Trump Gets Blamed for Rising Electricity Prices
According to E&E News, Democratic lawmakers have used town halls, press conferences, and social media posts to blame President Trump’s One Big Beautiful Bill Act (OBBBA) for increasing energy prices because of its phase-out of energy incentives from Biden’s climate bill, the 2022 Inflation Reduction Act. But if the OBBBA is the cause, why did residential electricity prices increase 25% under Joe Biden? And why are those prices still increasing when the phase-out from the OBBBA has not yet begun?
Besides the OBBBA provisions, Democratic lawmakers are accusing the Trump administration of hostility toward wind and solar as the cause of the rise in consumers’ utility bills. President Trump has taken action principally against offshore wind, withdrawing permits for projects approved by the Biden administration. Offshore wind is three times more expensive than onshore wind, according to the Energy Information Administration, even with the flaws in levelized cost methodology described above.
Via the Washington Free Beacon, Democrats also accused the Trump administration of increasing consumer costs by forcing the J.H. Campbell coal-fired power plant in western Michigan to remain online.
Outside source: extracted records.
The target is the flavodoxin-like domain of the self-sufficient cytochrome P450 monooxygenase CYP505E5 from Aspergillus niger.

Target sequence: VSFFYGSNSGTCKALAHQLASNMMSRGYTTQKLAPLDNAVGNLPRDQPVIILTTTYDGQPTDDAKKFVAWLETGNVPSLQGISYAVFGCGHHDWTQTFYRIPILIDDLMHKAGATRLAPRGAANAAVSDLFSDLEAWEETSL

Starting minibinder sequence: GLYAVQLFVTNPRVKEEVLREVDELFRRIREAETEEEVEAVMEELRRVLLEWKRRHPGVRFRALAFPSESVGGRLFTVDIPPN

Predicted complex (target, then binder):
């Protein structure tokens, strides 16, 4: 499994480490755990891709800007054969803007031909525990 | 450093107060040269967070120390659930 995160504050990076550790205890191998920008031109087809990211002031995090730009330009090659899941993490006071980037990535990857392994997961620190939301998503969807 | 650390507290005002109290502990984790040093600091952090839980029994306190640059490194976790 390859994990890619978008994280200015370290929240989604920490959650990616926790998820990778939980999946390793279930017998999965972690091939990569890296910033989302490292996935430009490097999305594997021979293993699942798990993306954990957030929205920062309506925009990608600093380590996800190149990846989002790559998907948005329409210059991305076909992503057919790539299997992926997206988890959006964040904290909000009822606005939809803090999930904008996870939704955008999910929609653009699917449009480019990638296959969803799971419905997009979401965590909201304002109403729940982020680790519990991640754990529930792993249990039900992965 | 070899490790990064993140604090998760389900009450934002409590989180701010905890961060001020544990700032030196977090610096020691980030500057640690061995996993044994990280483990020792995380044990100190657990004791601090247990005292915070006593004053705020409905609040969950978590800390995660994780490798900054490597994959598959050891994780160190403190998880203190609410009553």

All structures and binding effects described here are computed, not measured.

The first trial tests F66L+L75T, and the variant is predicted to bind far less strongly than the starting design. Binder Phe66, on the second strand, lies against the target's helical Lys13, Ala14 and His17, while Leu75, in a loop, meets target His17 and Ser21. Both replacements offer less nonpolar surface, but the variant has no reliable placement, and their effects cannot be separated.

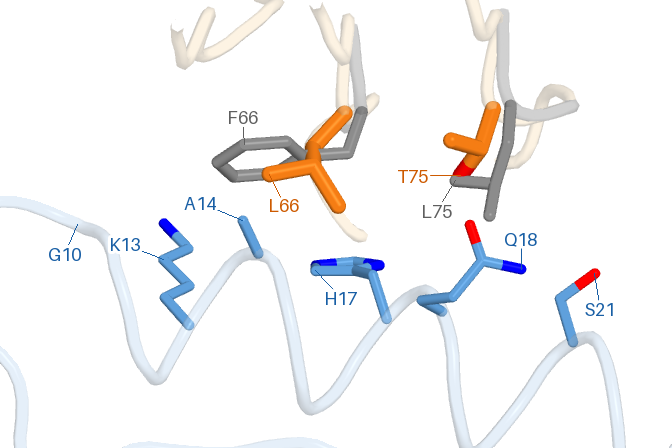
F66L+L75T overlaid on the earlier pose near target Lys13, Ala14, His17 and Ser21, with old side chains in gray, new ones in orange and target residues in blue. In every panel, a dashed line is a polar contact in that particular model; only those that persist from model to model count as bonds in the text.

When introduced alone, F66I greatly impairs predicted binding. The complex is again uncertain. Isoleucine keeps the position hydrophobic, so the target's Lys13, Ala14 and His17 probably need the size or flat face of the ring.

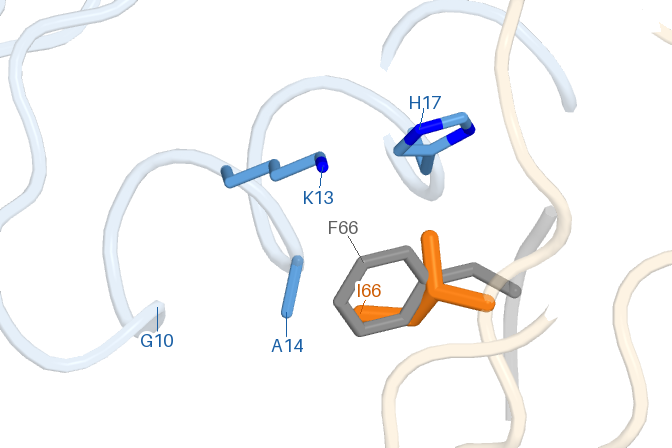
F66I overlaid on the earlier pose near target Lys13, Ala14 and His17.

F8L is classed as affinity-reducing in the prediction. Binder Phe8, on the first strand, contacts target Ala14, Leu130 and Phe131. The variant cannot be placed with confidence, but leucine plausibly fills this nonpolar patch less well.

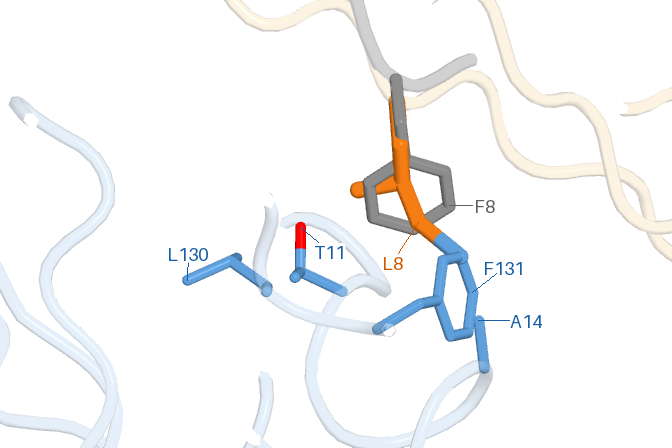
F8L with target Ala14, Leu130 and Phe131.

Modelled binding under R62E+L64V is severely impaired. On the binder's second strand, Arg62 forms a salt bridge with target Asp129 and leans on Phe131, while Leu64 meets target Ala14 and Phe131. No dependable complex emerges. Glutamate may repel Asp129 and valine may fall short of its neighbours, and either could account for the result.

Instead of costing consumers millions of dollars, as they had predicted, the plant has been profitable. The coal plant generated $33.7 million in revenue between late May and June 30, earning nearly $5 million in profit.
Analysis
With election season upon us, Democrats across the country are using rising electricity prices occurring alongside the OBBBA’s passage as a cudgel against Republican opponents. Reality, however, is much more complicated, as much of the increase in electricity prices results from policies enacted during the Biden administration and the increase in demand from AI, not from changes that have yet to take effect. Falsely, Democrats claim that wind and solar’s lower levelized cost of electricity means that bringing more of it onto the grid will lower electricity prices. As IER’s Tom Pyle explains in the Wall Street Journal, “Despite wind and solar growing from under 1% of generation in 2007 to roughly 17% of generation in 2024, retail rates haven’t fallen thanks to system-wide costs for backup power, balancing services and transmission lines. Meanwhile, U.S. states and European countries with aggressive renewable energy policies face significantly higher rates. California’s are among the highest in the country, and Britain’s industrial electricity prices are approximately four times as high as ours.”